Las bolsas europeas retroceden por la tensión geopolítica, el petróleo y las dudas sobre el crédito privado

Las bolsas europeas retroceden por la tensión geopolítica, el petróleo y las dudas sobre el crédito privado

Las bolsas europeas cerraron este miércoles con tono negativo, en una sesión marcada por el deterioro del apetito por el riesgo, el repunte del petróleo y nuevas dudas sobre la salud de algunos segmentos del mercado financiero privado. El índice paneuropeo STOXX 600 cayó un 0,7%, con especial presión sobre los servicios financieros, que cedieron un 2,4%, mientras los inversores reducían exposición a activos de mayor riesgo.

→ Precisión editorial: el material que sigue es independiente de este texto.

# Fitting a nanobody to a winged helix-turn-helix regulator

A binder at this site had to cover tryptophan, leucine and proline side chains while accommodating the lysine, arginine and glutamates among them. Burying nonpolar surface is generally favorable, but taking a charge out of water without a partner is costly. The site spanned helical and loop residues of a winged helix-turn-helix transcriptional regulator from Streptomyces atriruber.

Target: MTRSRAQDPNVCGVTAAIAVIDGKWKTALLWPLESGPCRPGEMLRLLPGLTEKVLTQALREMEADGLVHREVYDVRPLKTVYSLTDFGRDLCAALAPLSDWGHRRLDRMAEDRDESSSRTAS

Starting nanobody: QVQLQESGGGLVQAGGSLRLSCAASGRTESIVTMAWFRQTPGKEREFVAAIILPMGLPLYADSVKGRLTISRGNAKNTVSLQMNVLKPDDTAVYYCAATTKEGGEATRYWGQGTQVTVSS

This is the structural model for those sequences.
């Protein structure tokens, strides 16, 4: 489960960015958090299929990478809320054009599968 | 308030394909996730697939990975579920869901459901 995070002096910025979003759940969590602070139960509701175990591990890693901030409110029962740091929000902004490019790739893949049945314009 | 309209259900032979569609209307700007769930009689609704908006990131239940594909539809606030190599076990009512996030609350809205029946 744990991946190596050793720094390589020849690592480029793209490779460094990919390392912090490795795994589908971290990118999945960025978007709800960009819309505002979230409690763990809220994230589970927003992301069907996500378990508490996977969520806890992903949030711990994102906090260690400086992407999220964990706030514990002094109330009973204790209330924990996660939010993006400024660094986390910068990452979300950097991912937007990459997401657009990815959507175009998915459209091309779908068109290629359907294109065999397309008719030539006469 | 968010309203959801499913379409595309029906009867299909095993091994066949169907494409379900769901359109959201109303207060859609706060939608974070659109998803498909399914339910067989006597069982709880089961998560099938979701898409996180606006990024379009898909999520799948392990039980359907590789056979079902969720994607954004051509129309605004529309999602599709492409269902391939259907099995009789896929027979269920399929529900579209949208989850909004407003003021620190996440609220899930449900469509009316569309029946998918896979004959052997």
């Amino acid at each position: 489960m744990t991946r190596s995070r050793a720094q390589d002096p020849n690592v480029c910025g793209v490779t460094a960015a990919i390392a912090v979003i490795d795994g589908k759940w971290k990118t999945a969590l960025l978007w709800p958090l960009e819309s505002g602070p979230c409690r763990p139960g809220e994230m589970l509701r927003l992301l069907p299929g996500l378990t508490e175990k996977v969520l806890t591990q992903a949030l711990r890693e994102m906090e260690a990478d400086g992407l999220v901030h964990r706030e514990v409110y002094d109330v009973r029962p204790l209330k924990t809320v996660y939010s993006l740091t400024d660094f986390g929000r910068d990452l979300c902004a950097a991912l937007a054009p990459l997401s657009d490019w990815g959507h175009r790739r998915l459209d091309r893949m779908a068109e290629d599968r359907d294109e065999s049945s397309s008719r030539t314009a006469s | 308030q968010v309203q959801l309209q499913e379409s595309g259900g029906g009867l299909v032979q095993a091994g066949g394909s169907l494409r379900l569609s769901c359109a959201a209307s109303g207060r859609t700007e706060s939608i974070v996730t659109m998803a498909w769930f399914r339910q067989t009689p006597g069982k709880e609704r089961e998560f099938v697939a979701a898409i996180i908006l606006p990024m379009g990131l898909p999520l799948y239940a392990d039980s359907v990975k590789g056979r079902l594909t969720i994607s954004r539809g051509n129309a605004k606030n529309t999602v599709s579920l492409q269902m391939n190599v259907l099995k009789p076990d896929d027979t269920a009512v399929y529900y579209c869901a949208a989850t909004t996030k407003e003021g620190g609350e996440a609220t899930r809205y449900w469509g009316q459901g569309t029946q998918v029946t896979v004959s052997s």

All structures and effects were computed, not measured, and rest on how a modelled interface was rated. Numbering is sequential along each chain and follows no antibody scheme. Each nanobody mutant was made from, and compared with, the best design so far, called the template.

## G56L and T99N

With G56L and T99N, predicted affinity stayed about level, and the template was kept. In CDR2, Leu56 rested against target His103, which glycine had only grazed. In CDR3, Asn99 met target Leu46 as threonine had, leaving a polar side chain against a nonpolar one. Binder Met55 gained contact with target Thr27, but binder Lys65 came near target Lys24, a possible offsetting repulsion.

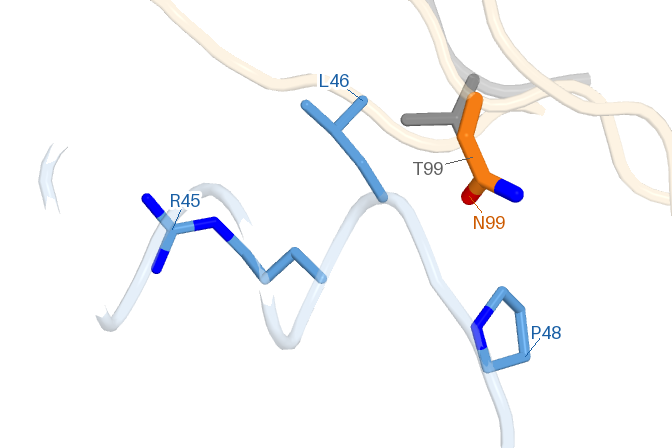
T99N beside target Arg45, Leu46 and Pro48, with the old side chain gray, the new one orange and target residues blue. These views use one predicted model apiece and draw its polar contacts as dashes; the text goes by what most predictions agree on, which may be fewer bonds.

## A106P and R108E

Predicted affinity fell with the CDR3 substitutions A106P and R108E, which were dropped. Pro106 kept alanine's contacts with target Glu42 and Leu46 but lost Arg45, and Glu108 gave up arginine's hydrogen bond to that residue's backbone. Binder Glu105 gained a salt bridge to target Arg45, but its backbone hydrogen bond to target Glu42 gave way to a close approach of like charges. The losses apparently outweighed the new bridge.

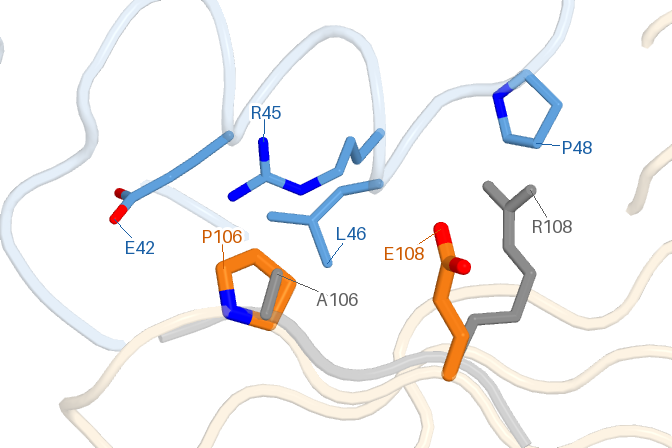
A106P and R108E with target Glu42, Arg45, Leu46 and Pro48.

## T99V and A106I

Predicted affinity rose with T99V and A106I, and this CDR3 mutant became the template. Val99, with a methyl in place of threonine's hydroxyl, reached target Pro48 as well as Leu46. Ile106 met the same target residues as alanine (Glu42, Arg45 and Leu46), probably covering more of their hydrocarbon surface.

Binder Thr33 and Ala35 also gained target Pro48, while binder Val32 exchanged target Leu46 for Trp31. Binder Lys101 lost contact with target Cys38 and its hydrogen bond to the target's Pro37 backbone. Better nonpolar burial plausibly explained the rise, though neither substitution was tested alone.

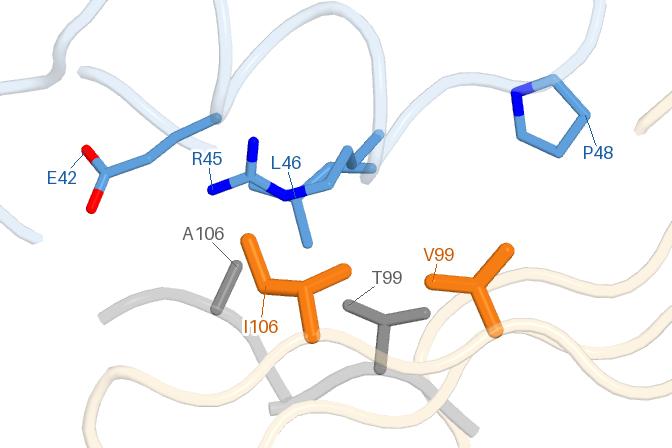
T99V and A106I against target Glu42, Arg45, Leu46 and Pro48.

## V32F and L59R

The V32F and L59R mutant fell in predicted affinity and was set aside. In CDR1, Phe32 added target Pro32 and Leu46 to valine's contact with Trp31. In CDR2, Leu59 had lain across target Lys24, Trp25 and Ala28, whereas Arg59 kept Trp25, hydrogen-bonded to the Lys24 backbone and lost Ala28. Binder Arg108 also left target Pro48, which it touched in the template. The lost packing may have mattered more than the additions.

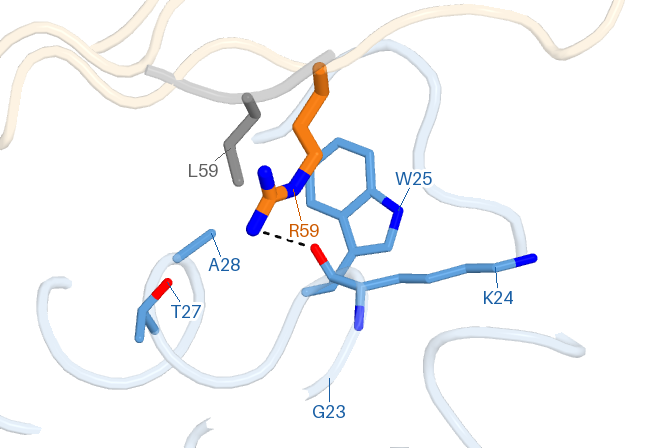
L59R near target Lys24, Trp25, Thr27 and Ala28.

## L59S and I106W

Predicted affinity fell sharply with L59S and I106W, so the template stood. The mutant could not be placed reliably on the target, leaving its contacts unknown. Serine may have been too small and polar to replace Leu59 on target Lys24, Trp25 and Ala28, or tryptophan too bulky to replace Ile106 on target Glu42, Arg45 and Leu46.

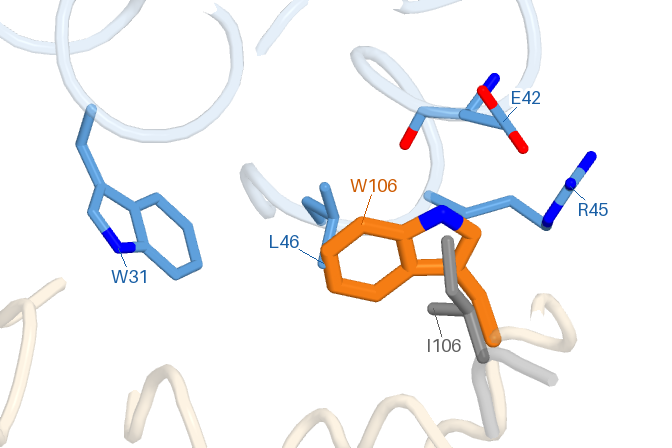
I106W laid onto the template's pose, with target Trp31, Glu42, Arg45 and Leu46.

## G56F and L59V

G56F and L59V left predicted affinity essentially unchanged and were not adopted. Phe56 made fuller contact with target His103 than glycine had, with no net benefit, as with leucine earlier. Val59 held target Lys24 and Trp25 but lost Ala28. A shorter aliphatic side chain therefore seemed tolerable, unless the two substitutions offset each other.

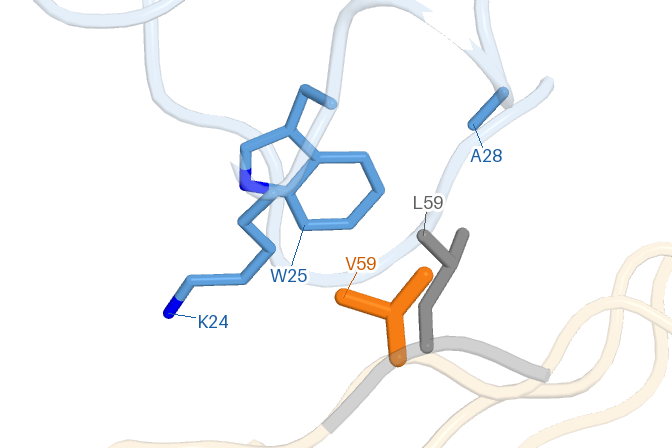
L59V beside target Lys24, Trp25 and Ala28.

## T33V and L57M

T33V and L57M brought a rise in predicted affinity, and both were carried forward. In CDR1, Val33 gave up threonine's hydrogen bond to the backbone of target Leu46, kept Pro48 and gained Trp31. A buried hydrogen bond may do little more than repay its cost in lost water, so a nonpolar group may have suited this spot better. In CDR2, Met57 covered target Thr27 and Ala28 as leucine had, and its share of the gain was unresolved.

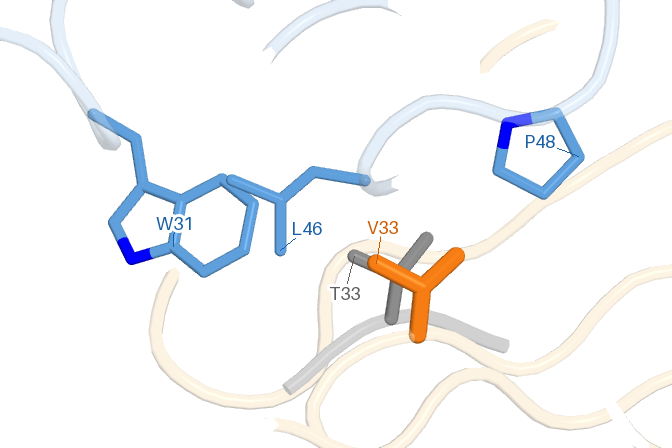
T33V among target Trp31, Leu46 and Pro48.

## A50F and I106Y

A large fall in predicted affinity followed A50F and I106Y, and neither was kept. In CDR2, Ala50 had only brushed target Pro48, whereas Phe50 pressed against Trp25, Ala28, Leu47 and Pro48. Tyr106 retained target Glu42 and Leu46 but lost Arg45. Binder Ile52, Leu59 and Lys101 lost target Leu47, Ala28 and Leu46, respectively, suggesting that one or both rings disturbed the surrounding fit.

El comportamiento de la renta variable europea reflejó un cambio de ánimo respecto a la jornada anterior, cuando el mercado había encontrado apoyo en el sector tecnológico y en las expectativas ligadas a la inteligencia artificial. El martes, el STOXX 600 había avanzado un 0,7%, impulsado por compañías de semiconductores como STMicroelectronics, que elevó sus previsiones vinculadas al negocio de centros de datos. Sin embargo, ese entusiasmo quedó en segundo plano este miércoles ante el encarecimiento del crudo y la incertidumbre geopolítica.

El foco volvió a situarse en Oriente Medio. El precio del Brent se acercó a los 100 dólares por barril, en torno a los 97,72 dólares, ante el temor a interrupciones en el suministro energético tras la escalada del conflicto en la región. Para Europa, altamente dependiente de las importaciones de energía, el encarecimiento del petróleo supone una doble amenaza: presiona los costes empresariales y complica el proceso de desinflación que el Banco Central Europeo intenta consolidar.

A ese escenario se sumó la expectativa de una política monetaria más restrictiva. Según una encuesta de Reuters, el mercado descuenta ampliamente que el BCE suba la tasa de depósito hasta el 2,25% en su reunión del 11 de junio, después de que la inflación de la zona euro alcanzara el 3,2% en mayo, por encima del objetivo del 2%. La combinación de inflación persistente y señales de desaceleración económica alimenta un debate cada vez más incómodo para los inversores: tipos más altos en un contexto de menor crecimiento.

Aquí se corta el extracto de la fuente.